-- Material provided follows --

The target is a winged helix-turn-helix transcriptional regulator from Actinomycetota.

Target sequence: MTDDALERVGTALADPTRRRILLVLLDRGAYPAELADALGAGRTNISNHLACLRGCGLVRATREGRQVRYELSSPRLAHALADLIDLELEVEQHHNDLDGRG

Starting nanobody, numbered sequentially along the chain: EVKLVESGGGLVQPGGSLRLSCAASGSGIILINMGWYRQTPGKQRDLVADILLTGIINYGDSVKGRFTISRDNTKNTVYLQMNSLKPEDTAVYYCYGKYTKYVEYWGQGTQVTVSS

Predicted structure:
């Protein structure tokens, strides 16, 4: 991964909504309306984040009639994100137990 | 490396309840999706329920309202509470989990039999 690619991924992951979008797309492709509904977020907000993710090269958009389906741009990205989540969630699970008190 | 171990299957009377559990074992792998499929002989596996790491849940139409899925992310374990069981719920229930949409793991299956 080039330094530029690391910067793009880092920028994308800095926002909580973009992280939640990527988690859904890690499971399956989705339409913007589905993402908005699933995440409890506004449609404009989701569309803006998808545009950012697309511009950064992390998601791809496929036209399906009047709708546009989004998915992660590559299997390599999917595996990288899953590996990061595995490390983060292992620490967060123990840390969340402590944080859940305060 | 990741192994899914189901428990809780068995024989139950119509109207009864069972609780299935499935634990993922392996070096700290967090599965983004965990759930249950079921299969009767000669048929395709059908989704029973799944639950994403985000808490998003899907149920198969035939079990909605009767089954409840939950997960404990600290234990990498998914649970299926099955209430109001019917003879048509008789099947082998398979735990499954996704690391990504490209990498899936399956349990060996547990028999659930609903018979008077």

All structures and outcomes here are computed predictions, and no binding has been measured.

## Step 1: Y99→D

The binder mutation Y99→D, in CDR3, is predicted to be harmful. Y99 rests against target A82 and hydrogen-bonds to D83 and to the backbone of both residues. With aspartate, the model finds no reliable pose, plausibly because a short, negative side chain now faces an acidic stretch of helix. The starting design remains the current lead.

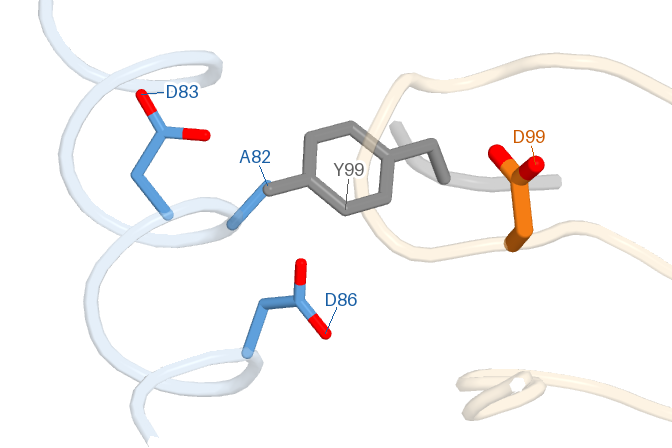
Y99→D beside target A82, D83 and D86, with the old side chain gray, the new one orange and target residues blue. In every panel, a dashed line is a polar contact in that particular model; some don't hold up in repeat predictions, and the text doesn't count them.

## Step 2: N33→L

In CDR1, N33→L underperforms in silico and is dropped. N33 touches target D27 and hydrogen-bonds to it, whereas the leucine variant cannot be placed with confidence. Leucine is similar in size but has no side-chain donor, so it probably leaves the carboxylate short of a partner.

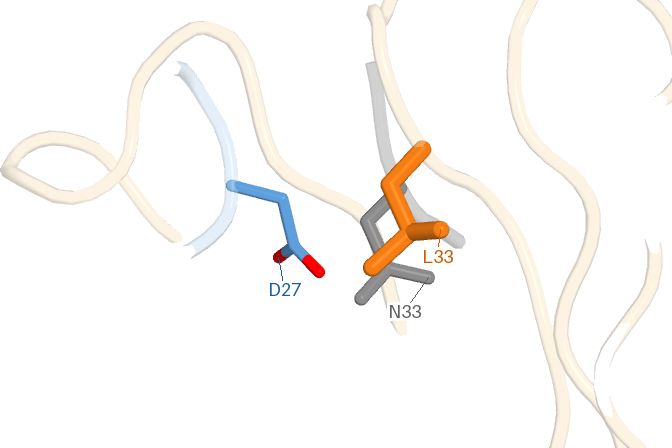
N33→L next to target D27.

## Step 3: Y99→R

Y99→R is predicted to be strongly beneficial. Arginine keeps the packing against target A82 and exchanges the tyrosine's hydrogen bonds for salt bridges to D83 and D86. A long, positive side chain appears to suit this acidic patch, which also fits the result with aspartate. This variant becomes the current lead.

-- Material provided concluded --

__Your objective__: Lines from the top of the entries above to the line that contains "## Step 1: Y99→D" should be set down exactly, please, with both ends kept and nothing added.

__Response for this exercise__:
The target is a winged helix-turn-helix transcriptional regulator from Actinomycetota.

Target sequence: MTDDALERVGTALADPTRRRILLVLLDRGAYPAELADALGAGRTNISNHLACLRGCGLVRATREGRQVRYELSSPRLAHALADLIDLELEVEQHHNDLDGRG

Starting nanobody, numbered sequentially along the chain: EVKLVESGGGLVQPGGSLRLSCAASGSGIILINMGWYRQTPGKQRDLVADILLTGIINYGDSVKGRFTISRDNTKNTVYLQMNSLKPEDTAVYYCYGKYTKYVEYWGQGTQVTVSS

Predicted structure:
């Protein structure tokens, strides 16, 4: 991964909504309306984040009639994100137990 | 490396309840999706329920309202509470989990039999 690619991924992951979008797309492709509904977020907000993710090269958009389906741009990205989540969630699970008190 | 171990299957009377559990074992792998499929002989596996790491849940139409899925992310374990069981719920229930949409793991299956 080039330094530029690391910067793009880092920028994308800095926002909580973009992280939640990527988690859904890690499971399956989705339409913007589905993402908005699933995440409890506004449609404009989701569309803006998808545009950012697309511009950064992390998601791809496929036209399906009047709708546009989004998915992660590559299997390599999917595996990288899953590996990061595995490390983060292992620490967060123990840390969340402590944080859940305060 | 990741192994899914189901428990809780068995024989139950119509109207009864069972609780299935499935634990993922392996070096700290967090599965983004965990759930249950079921299969009767000669048929395709059908989704029973799944639950994403985000808490998003899907149920198969035939079990909605009767089954409840939950997960404990600290234990990498998914649970299926099955209430109001019917003879048509008789099947082998398979735990499954996704690391990504490209990498899936399956349990060996547990028999659930609903018979008077």

All structures and outcomes here are computed predictions, and no binding has been measured.

## Step 1: Y99→D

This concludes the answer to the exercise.